Pointillism and Mosaic
As a former art student, it's fun to go back and recall the first time I was introduced to the work of Georges Seurat. It was a revelation (especially after studying some of the "sloppier" French impressionists) to see these dabs of paint all neatly clustered, forming elegant scenes from a distance and forming equally elegant abstract patterns up close. It would be nice if the Pointillism filters did the job as neatly and scientifically as M. Seurat. They don't.
This is, however, one case where the smallest setting doesn't work as well as some of the larger ones. I first tried the picture using 3 pixels as the Dot Size. I got a spotty picture, as I expected, but it looked more like video noise than pointillism. Using a slightly larger Dot Size (8) produced an image a little closer to what I was looking for. But when I tried a much larger size, approximately 25, I ended up with baseballs. Figure 16.15 shows all three effects.

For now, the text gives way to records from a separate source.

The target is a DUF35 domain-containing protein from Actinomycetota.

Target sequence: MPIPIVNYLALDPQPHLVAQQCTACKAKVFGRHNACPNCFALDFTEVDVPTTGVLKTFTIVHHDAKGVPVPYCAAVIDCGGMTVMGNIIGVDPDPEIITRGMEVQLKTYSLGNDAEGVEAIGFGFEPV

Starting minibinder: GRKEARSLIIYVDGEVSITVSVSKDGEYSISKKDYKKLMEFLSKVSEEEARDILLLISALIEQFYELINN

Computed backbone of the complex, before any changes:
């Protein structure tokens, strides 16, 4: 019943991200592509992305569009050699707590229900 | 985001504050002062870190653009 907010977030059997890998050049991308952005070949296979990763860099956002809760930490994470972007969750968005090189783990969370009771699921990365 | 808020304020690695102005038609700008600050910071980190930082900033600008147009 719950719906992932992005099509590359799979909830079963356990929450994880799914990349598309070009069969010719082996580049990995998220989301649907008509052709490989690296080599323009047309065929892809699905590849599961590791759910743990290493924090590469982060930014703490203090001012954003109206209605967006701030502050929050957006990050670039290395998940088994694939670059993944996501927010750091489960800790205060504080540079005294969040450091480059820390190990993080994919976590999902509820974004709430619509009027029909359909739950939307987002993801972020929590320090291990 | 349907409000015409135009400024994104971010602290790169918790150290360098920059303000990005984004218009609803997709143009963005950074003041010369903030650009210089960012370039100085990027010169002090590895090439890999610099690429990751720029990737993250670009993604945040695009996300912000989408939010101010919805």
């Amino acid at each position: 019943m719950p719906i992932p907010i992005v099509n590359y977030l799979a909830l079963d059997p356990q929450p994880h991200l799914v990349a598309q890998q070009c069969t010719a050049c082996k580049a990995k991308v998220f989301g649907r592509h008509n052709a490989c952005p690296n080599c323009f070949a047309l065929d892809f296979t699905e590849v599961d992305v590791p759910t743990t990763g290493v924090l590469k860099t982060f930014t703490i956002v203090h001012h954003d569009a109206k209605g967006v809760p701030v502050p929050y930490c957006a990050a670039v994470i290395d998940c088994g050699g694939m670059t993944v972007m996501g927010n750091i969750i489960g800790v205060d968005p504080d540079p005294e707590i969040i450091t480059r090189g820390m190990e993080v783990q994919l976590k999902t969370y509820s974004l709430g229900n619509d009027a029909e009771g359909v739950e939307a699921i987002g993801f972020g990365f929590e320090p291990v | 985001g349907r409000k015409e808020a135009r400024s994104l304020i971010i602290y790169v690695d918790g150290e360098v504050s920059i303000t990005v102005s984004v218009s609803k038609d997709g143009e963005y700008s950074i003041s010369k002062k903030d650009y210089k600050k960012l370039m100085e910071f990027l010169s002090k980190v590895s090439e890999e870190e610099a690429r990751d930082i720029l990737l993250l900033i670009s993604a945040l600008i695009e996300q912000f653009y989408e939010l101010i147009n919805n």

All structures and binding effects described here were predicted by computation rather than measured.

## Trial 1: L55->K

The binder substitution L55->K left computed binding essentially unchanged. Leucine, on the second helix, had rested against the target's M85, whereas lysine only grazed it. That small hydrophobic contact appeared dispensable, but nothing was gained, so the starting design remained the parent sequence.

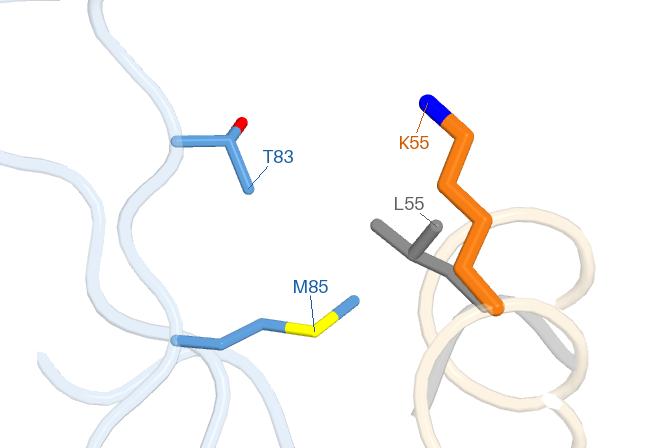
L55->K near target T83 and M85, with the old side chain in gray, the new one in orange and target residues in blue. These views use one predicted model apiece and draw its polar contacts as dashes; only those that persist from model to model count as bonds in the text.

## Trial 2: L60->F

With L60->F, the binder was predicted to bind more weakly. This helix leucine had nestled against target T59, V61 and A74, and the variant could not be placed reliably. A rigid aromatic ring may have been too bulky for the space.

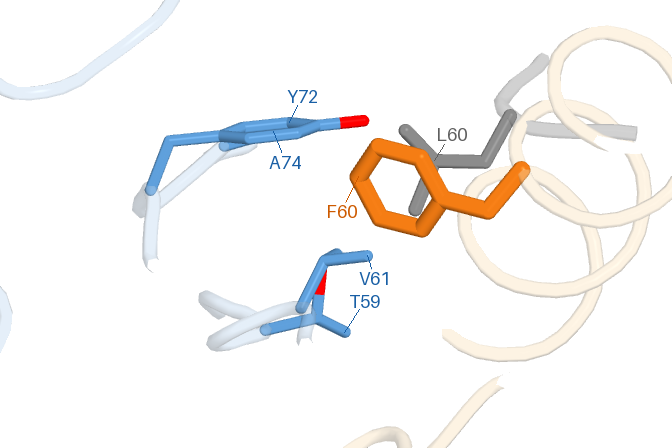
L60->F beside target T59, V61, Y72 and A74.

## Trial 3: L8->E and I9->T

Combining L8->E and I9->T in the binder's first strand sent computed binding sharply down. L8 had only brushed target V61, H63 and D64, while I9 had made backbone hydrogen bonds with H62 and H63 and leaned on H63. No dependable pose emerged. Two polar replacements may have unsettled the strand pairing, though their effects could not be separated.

Be sure to set your background and foreground colors to something appropriate to the image because Photoshop uses them in creating the dots.
There's a Mosaic setting in the Pixelate effects, but all it does is to make larger pixels out of the smaller ones. The result is the sort of thing used to hide the faces of the people being arrested on all those late-night police shows (see Figure 16.16).
Figure 16.15 From top to bottom, Dot Sizes 3, 8, and 25.
Figure 16.16 Alleged perpetrator, concealed by the Mosaic filter.